A motion for new trial may be an effective means to overturn a conviction or sentence immediately following trial.  If clear errors occurred, such as juror misconduct or the state misstating material evidence, a trial court may grant a new trial.  This route to overturning a conviction removes the need for a lengthy appellate process.

However, the motion for new trial is not solely useful for overturning a conviction.  It is more common for the motion to be used as a tool to develop the factual record prior to the direct appeal.  This concept is best understood through a real world example.

Ineffective Assistance of Counsel

Under Strickland, trial counsel is ineffective if he/she: 1) provided deficient performance and 2) the deficient performance affected the outcome of the trial.  Ineffective assistance of counsel can rarely be adequately raised on direct appeal without expanding the factual record. The Courts of Appeals have set high standards for proving ineffective assistance.  These standards handcuff a reviewing court unless specific questions are answered in the record on appeal.

The two main issues with raising ineffective assistance on the trial record alone are the Courts of Appeals reliance on trial strategy to explain apparent deficient performance and their inability to determine whether the mistake affected the outcome of the trial without knowing what the missing evidence would entail.

For example, let’s assume trial counsel failed to call a material, exculpatory witness at trial. On its face, that decision appears to be deficient. However, if that barebones fact is raised on appeal, there is no way for the reviewing court to know a) whether the decision to not call the witness was trial strategy or b) whether the content of the testimony affected the outcome of the trial.  The Court of Appeals would be unable to uphold any challenge for ineffective assistance of counsel without facts to clarify those questions.
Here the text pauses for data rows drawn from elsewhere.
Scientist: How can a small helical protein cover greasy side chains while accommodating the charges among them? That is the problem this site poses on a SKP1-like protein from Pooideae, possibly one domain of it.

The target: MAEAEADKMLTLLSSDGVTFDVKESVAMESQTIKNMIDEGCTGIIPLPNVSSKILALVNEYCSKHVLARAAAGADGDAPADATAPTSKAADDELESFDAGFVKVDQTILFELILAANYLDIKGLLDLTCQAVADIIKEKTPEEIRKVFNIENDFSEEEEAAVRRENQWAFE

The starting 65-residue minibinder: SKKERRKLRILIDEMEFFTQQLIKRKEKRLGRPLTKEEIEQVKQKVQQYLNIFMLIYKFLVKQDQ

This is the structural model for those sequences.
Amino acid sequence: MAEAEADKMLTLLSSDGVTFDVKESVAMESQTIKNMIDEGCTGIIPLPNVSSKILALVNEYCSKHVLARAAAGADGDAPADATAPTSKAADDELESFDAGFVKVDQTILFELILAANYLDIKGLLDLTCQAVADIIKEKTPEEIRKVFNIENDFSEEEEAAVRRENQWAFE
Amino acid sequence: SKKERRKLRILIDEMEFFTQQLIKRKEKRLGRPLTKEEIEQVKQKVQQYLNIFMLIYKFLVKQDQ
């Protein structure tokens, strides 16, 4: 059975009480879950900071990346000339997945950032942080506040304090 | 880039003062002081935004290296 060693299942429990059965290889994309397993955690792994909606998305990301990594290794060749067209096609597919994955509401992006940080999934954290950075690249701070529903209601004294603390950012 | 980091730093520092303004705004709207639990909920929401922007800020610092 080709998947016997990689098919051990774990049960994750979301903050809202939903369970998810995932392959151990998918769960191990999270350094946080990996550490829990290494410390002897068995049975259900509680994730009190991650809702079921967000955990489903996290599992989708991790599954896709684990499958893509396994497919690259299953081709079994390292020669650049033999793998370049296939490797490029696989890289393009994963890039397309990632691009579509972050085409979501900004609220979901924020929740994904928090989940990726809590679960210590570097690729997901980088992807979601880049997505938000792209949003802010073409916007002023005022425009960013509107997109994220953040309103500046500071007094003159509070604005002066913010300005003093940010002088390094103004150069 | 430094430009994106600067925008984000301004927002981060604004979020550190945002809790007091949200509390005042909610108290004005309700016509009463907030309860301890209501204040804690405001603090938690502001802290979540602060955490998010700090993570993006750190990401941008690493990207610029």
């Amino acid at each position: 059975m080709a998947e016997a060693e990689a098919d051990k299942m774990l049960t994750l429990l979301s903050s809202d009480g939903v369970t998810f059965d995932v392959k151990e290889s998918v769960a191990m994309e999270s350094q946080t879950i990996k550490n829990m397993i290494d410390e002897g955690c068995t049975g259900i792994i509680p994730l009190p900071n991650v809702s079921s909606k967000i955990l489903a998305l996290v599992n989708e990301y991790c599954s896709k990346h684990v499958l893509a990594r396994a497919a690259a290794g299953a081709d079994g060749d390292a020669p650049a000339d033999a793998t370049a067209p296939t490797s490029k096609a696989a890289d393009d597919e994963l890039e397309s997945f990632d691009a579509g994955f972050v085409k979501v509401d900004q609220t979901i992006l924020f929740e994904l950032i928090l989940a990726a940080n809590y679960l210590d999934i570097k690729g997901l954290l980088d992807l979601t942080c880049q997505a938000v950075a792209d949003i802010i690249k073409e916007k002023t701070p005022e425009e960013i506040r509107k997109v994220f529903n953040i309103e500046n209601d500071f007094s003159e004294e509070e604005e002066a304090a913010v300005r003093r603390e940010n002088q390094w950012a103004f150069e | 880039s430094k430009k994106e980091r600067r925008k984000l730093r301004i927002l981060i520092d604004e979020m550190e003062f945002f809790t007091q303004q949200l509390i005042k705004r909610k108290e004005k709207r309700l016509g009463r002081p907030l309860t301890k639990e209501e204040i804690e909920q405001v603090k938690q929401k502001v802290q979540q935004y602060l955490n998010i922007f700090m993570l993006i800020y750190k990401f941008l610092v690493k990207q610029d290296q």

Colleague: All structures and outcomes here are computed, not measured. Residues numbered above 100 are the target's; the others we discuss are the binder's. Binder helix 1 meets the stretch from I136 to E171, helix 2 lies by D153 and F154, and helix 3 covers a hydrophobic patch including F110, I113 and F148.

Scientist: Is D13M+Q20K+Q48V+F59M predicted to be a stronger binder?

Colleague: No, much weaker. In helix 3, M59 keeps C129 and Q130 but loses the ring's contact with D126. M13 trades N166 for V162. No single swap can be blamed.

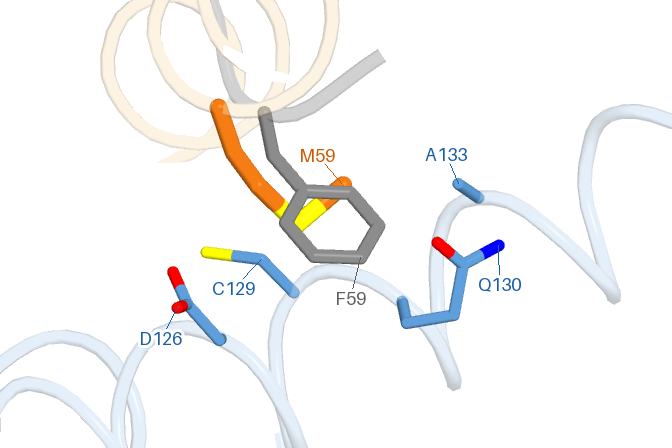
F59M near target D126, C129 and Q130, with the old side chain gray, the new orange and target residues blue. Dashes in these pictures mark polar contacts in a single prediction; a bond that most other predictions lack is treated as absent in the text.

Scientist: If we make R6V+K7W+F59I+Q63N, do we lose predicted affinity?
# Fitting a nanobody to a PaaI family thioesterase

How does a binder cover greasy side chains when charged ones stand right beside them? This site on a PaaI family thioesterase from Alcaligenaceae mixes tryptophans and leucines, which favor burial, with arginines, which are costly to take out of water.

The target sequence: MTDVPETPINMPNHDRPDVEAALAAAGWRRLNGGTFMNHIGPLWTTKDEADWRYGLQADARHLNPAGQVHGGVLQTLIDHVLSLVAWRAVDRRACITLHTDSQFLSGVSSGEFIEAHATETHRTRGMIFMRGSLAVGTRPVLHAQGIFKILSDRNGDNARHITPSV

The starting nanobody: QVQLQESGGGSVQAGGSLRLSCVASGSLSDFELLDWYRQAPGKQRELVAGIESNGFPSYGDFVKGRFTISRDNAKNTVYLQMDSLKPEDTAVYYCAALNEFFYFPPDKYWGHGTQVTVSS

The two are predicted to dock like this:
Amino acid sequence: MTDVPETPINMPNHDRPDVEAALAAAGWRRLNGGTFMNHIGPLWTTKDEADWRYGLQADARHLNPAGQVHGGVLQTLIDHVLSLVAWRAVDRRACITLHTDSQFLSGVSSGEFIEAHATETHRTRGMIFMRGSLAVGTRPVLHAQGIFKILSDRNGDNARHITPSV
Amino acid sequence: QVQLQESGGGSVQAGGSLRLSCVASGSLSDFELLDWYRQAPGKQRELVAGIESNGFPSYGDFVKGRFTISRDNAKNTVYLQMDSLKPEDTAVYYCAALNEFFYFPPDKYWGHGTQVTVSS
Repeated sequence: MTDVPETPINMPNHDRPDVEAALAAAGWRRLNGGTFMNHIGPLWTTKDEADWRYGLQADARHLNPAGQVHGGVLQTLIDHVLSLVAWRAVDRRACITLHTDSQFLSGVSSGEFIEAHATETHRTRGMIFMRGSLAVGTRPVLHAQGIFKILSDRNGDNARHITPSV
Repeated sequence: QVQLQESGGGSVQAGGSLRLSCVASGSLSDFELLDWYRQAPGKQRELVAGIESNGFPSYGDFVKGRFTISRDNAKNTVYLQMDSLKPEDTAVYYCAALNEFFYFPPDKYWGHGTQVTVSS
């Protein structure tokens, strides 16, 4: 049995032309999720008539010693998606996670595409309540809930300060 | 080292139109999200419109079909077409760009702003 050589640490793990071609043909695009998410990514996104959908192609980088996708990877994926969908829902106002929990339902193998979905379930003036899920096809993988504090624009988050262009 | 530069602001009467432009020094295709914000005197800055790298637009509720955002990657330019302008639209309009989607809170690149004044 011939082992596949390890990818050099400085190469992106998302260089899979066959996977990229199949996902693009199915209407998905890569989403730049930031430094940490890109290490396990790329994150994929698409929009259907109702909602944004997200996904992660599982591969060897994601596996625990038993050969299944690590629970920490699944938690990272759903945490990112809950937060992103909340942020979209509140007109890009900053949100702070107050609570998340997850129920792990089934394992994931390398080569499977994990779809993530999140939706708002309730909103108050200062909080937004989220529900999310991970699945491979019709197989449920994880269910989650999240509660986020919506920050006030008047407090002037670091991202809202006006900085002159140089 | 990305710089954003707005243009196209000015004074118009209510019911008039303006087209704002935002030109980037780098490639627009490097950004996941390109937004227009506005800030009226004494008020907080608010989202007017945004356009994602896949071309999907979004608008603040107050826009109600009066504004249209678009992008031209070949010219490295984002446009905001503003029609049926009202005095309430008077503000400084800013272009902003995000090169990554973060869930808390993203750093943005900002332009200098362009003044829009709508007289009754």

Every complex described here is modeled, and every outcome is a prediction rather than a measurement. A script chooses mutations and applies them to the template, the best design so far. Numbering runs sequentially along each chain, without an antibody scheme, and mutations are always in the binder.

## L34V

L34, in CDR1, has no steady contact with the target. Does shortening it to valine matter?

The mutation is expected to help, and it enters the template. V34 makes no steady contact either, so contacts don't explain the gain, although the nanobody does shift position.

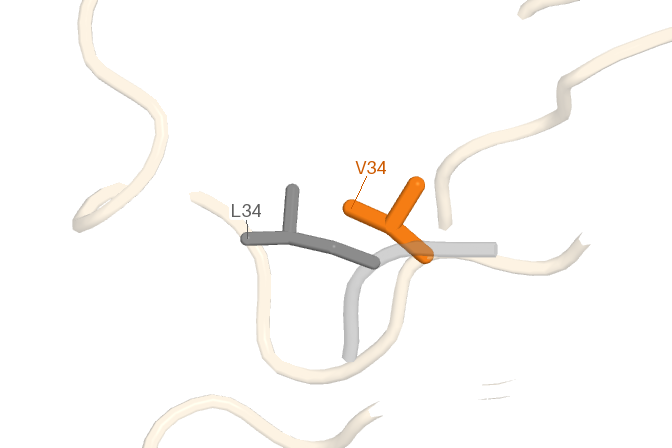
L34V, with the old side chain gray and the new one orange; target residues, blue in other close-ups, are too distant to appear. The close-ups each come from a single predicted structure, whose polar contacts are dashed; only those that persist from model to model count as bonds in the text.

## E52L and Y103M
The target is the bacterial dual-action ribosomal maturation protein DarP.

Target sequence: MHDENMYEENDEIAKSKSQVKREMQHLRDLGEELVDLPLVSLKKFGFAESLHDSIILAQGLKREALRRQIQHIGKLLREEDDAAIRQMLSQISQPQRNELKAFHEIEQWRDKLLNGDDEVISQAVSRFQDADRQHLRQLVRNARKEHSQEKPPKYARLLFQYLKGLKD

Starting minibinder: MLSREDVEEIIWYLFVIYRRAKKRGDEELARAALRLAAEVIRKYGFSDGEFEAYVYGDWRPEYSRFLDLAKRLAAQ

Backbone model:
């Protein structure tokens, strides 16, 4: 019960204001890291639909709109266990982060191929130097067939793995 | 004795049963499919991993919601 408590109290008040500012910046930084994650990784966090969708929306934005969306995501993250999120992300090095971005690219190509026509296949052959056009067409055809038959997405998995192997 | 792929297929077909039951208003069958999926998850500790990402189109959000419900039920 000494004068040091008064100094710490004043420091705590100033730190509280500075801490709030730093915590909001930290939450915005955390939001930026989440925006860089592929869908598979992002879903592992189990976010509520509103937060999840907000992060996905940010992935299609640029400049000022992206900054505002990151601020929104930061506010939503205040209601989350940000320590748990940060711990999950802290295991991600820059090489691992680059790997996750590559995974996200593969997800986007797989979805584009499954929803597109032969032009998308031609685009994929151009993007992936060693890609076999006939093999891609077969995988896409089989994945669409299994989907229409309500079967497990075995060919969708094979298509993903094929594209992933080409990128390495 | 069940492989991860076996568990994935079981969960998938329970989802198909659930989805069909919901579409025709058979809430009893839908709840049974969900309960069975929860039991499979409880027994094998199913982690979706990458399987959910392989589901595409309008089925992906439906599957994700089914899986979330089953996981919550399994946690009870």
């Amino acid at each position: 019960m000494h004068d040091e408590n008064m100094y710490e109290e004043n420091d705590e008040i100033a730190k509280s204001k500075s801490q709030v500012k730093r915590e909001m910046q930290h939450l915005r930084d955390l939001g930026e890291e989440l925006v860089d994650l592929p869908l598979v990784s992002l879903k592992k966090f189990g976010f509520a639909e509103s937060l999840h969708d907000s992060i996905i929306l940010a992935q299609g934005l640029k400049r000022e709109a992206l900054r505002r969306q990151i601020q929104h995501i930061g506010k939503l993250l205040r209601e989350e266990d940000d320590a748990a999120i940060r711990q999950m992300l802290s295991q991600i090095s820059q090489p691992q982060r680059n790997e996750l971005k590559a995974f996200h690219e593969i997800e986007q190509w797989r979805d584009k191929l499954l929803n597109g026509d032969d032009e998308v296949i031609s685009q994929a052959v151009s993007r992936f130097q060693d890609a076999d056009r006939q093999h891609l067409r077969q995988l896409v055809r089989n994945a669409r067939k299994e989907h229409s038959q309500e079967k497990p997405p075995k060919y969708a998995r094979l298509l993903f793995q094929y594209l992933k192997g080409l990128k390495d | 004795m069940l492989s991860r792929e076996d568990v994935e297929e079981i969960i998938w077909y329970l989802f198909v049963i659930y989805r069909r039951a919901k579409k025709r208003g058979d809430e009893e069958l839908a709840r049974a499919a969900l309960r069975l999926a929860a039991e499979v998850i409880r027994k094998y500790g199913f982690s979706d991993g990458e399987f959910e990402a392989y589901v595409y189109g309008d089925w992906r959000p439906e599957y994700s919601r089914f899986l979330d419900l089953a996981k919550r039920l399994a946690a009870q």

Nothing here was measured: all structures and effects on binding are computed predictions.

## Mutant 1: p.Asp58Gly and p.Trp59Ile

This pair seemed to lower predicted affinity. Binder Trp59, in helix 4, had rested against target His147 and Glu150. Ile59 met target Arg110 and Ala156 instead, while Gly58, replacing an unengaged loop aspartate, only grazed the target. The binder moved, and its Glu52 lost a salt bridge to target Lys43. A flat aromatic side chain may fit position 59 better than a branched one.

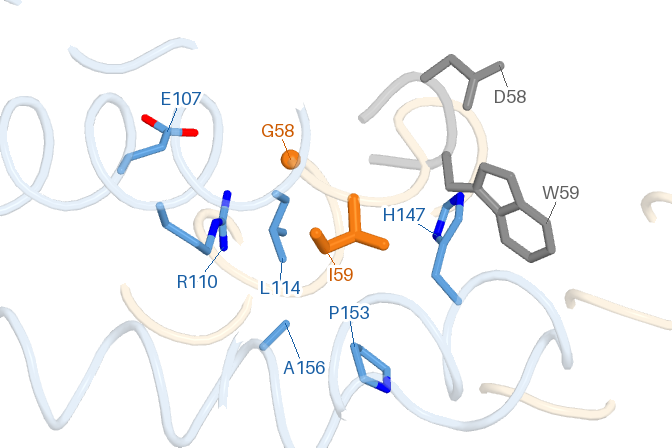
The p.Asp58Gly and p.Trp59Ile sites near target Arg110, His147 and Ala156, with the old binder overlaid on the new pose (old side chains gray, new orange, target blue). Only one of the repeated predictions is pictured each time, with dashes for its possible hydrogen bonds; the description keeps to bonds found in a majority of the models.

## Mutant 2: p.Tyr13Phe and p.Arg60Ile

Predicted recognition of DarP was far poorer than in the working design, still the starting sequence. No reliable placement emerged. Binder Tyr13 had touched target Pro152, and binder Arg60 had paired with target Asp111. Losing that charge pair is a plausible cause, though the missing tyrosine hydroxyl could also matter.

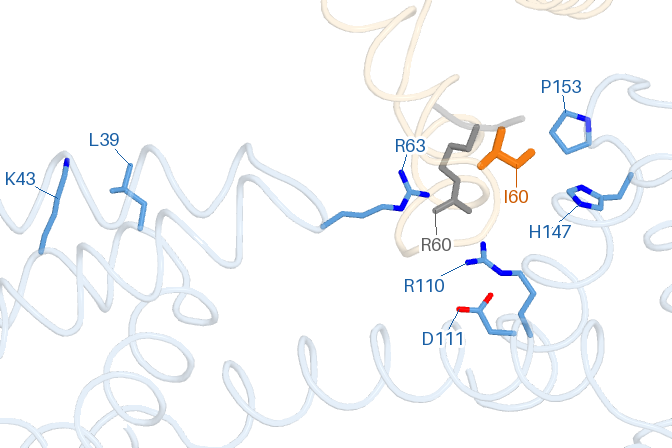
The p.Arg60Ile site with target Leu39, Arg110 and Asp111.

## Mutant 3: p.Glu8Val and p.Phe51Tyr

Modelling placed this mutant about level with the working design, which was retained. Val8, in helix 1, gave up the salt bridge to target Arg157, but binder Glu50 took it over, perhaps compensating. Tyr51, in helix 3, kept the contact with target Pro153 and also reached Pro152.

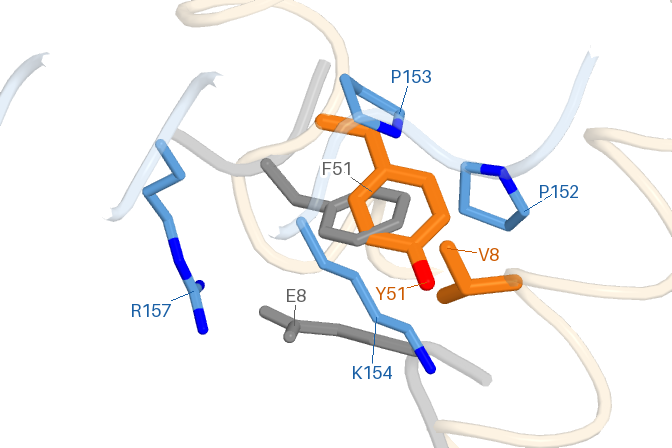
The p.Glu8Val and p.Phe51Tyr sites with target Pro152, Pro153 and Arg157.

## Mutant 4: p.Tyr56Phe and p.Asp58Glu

Post-conviction counsel has to overcome these obstacles on direct appeal.  They can be overcome by effectively raising the issue, and expanding the factual record, through a motion for new trial.  Through a motion for new trial, appellate counsel can provide a statement from trial counsel admitting his error (if he will cooperate) or put trial counsel on the stand to obtain those facts.  Further, appellate counsel can put the missing witness on the stand to detail her version of the facts.

If handled correctly, the record on appeal will now contain the information needed for meaningful review.

Conclusion

The motion for new trial should be a major part of any appellate attorney’s arsenal.  It is the only means by which an attorney can expand the appellate record.  The motion is only effective if appellate counsel gets the facts of the case quickly, follows the correct procedure, and obtains a hearing on the contested issues.